Kenko yang bosan dikejar terus kemudian mencoba berputar dan berbalik arah kembali ke Kevy yang masih bertarung.
"Bodoh, jika kamu mati, maka siapa yang akan menemaniku?" Kenko berlawanan arah dengan mobil Bryan yang dikendarai oleh AI.
Ketika sudah dekat, Kenko membanting stir ke kiri dan kanan untuk melewati mobil Bryan.
"Berhasil!" Kenko berhasil melewati mobil Bryan itu. Mobil Bryan hanya disetel untuk mengemudi otomatis saja, tapi tidak diberi tujuan, maka itu mobil nya hanya lewat saja.
Kembali ke pertarungan ku. Aku mencoba mengayunkan pedang ku ke arah Bryan, tetapi dia masih bisa menghindar dari serangan ku.
"Kenapa, kau ini susah sekali untuk ku tembak?" Bryan kesal karena aku juga sedari tadi menghindari tembakan nya.
"Kau sendiri juga sama, kenapa kau sangat susah sekali untuk ku serang?" Kami sama sama kesal karena tidak ada serangan dari kami yang mengenai satu sama lain.
Beberapa saat kemudian aku mendengar suara mobil dari arah kanan dan aku sadar kalau itu adalah Kenko.
"Ya, aku sebenernya sangat lemah. Tapi aneh sekali jika orang lemah seperti ku bisa menghindari orang seperti mu"
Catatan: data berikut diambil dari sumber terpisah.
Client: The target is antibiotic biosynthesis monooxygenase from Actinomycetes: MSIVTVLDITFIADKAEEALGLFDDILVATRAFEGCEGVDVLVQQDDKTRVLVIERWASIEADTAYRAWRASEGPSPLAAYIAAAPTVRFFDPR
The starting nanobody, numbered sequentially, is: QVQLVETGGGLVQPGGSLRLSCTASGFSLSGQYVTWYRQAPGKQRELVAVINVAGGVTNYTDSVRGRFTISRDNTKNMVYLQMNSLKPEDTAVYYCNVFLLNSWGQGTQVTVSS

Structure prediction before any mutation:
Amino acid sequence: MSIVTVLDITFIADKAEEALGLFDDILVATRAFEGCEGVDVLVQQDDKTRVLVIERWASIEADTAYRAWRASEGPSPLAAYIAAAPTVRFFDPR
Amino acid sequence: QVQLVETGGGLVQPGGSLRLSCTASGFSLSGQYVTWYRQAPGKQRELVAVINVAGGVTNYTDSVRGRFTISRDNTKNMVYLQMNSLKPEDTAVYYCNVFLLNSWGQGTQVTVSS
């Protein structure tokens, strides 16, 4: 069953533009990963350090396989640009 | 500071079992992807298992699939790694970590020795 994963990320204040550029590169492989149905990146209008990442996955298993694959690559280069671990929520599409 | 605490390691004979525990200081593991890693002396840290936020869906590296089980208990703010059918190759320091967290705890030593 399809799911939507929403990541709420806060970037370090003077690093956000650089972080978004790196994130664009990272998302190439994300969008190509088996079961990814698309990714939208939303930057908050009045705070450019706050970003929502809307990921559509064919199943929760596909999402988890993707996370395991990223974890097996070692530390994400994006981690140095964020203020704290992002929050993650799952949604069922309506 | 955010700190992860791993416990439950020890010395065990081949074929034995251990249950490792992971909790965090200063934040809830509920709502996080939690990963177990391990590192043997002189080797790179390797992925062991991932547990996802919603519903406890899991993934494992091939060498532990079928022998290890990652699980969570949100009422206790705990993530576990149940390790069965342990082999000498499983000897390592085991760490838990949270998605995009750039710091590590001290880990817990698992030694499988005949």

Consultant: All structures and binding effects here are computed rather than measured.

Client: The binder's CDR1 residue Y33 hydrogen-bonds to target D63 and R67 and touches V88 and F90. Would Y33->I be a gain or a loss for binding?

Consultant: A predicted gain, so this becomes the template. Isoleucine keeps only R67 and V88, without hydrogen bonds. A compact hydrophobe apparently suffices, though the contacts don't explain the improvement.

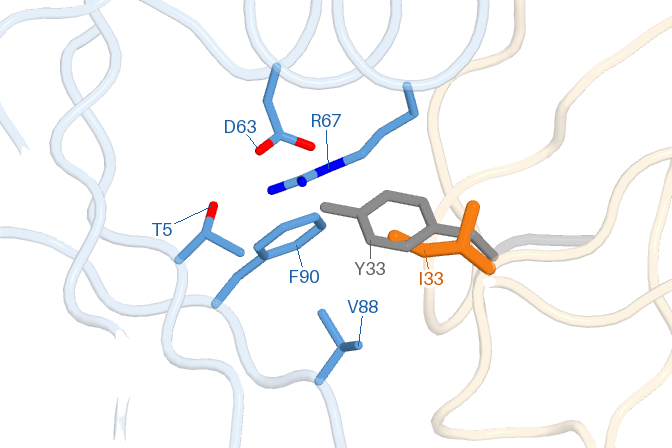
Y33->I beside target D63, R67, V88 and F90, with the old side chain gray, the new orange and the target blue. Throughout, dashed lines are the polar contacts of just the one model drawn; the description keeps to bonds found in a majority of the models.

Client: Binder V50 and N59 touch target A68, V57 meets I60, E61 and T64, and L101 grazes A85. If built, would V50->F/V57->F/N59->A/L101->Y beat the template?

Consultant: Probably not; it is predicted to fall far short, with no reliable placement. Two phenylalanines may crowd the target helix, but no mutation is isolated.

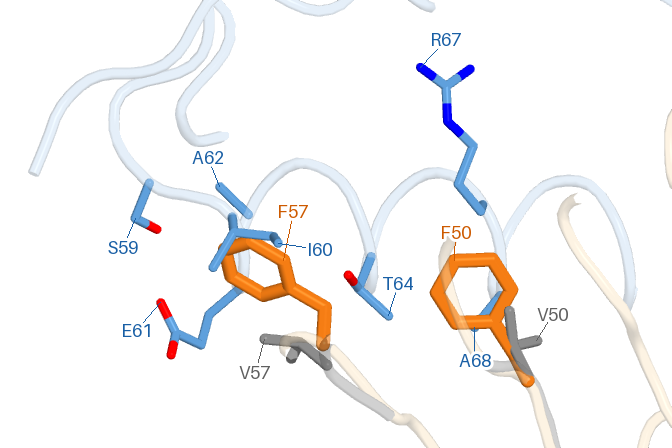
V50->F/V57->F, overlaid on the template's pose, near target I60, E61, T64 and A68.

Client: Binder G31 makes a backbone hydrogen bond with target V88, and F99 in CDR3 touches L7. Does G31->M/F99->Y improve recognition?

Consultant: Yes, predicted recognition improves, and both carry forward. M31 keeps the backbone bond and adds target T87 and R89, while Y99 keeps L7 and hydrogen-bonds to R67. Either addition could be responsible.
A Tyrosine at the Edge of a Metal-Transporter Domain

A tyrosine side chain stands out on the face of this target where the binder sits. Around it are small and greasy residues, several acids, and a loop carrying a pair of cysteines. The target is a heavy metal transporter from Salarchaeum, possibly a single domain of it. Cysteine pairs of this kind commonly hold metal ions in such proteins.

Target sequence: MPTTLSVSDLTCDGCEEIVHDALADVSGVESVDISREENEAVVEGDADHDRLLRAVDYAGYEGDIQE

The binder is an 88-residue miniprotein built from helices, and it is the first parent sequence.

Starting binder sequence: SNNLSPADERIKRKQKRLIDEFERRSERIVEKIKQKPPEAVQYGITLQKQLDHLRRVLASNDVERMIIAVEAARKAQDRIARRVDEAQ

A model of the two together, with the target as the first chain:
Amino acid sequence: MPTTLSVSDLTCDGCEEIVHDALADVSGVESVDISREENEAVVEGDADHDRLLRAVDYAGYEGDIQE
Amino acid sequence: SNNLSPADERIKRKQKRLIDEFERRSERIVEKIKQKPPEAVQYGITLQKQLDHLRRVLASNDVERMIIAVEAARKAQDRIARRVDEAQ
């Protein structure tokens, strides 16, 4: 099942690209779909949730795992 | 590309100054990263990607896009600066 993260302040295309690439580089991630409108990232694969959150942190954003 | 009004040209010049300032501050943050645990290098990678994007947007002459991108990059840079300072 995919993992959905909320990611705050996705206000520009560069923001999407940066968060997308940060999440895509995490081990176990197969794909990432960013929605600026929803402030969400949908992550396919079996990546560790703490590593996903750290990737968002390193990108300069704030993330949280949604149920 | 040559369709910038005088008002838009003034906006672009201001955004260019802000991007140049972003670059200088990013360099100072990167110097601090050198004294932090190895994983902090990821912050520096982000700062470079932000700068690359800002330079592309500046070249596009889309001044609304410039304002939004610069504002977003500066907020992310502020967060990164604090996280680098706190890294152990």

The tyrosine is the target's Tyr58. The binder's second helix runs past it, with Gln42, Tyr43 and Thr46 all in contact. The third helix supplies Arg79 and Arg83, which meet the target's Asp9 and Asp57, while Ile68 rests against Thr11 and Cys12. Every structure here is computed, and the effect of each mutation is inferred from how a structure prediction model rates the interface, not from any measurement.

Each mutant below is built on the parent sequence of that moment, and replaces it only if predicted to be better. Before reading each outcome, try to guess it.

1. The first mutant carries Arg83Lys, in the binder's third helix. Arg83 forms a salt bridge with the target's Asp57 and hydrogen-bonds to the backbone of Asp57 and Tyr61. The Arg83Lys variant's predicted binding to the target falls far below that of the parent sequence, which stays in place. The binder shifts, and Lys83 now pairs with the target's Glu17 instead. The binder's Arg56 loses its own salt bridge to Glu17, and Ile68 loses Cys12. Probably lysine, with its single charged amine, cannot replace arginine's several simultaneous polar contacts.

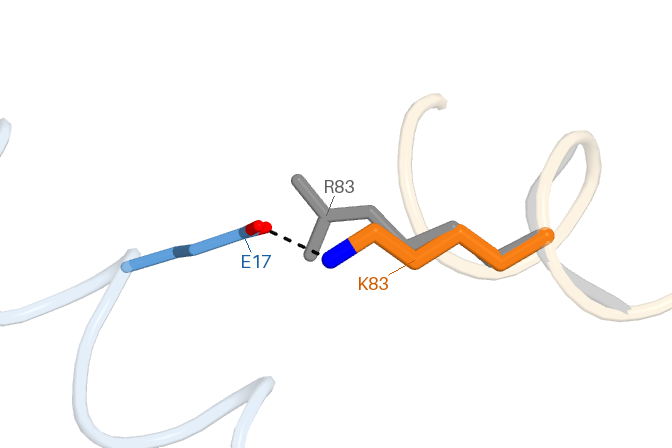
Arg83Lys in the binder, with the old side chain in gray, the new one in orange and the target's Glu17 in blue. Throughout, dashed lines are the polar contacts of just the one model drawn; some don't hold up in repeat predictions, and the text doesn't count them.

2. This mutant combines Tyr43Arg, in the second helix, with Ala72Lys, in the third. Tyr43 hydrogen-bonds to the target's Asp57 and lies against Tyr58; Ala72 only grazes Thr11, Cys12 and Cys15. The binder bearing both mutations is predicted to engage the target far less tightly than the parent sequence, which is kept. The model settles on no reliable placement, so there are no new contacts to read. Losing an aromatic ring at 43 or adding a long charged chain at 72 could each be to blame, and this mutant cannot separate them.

"Jangan bodoh" aku memanas manasi Bryan yang kesal dengan ku.
"Kau tahu kenapa tembakan mu itu selalu meleset? itu karena kau tidak mahir dalam menembak, haha. Ditambah kau juga menembak ku agar kau bisa bersama Kenko, itu konyol sekali"
"Diam lah" Bryan menggenggam erat senjatanya.
Suara mobil semakin dekat, aneh sekali jika Bryan tidak mendengar suara mobil itu. Mungkin dia sudah sangat panas sampai tujuan nya hanyalah untuk melawan ku.
"inilah saatnya" kemudian aku mengeluarkan kata kata mutiara terakhir ku.
"Kau itu, payah sekali ya?"
"DIAM!" Ketika Bryan membidik ke arah ku dan akan menarik pelatuk pistol nya. . . . .
...[BRUGGGG]...
"Arghhhh" Bryan ditabrak oleh Kenko yang mengendarai mobil kami sebelumnya.
Bryan terpental sehingga jatuh dan tidak sadarkan diri. Setelah itu Kenko berputar arah sehabis menabrak Bryan, dia membuka kan pintu mobil untukku.
"Tunggu apa lagi, Kevy?" Kenko dengan wajah senyum nya yang manis.
Kemudian aku berubah menjadi human form dan masuk ke dalam mobil untuk pergi dari sana, kemudian mencari tempat aman dan meninggalkan Bryan yang tidak sadarkan diri.